§ **What this task involves**: Please write out exactly the lines of the data below from the line holding "## Along the two binder helices" through the line holding "The p.Leu66Val swap", and leave out the rest.

[Source records]

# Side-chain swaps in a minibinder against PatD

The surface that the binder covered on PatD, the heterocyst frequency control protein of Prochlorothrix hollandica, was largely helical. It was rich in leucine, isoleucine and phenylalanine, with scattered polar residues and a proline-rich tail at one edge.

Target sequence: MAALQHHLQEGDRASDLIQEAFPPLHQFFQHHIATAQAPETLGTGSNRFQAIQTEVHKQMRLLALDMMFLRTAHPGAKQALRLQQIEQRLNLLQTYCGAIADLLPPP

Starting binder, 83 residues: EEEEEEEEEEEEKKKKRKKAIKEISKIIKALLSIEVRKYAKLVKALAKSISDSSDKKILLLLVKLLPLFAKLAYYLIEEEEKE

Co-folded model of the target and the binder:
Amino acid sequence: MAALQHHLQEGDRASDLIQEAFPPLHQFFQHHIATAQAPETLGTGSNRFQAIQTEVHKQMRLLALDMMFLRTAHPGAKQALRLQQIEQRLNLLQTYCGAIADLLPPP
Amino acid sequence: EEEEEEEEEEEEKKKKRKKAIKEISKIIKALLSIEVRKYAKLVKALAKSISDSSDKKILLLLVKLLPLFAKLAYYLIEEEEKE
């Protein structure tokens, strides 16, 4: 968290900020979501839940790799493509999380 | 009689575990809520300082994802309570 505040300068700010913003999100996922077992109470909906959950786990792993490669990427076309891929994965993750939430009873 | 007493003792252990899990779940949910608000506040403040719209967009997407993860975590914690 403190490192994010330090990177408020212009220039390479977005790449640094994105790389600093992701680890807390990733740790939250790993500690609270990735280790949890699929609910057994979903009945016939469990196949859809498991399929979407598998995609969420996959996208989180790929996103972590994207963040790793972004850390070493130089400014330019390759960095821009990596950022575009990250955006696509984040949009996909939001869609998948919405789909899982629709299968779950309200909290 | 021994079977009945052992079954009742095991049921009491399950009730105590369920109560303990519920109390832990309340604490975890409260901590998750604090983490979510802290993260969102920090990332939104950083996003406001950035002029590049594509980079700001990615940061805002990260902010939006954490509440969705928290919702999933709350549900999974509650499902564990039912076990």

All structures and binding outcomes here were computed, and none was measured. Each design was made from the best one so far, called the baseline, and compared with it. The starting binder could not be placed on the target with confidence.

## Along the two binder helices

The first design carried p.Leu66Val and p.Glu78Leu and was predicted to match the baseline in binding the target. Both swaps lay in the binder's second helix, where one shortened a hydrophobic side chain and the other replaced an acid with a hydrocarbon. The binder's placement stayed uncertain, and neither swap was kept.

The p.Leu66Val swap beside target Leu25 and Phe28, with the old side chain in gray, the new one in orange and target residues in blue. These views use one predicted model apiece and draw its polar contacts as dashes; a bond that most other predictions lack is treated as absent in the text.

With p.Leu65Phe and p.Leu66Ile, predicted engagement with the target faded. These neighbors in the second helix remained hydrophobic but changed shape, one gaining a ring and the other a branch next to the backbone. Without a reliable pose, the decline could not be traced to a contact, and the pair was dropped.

§ **Answer to this task**:
## Along the two binder helices

The first design carried p.Leu66Val and p.Glu78Leu and was predicted to match the baseline in binding the target. Both swaps lay in the binder's second helix, where one shortened a hydrophobic side chain and the other replaced an acid with a hydrocarbon. The binder's placement stayed uncertain, and neither swap was kept.

The p.Leu66Val swap beside target Leu25 and Phe28, with the old side chain in gray, the new one in orange and target residues in blue. These views use one predicted model apiece and draw its polar contacts as dashes; a bond that most other predictions lack is treated as absent in the text.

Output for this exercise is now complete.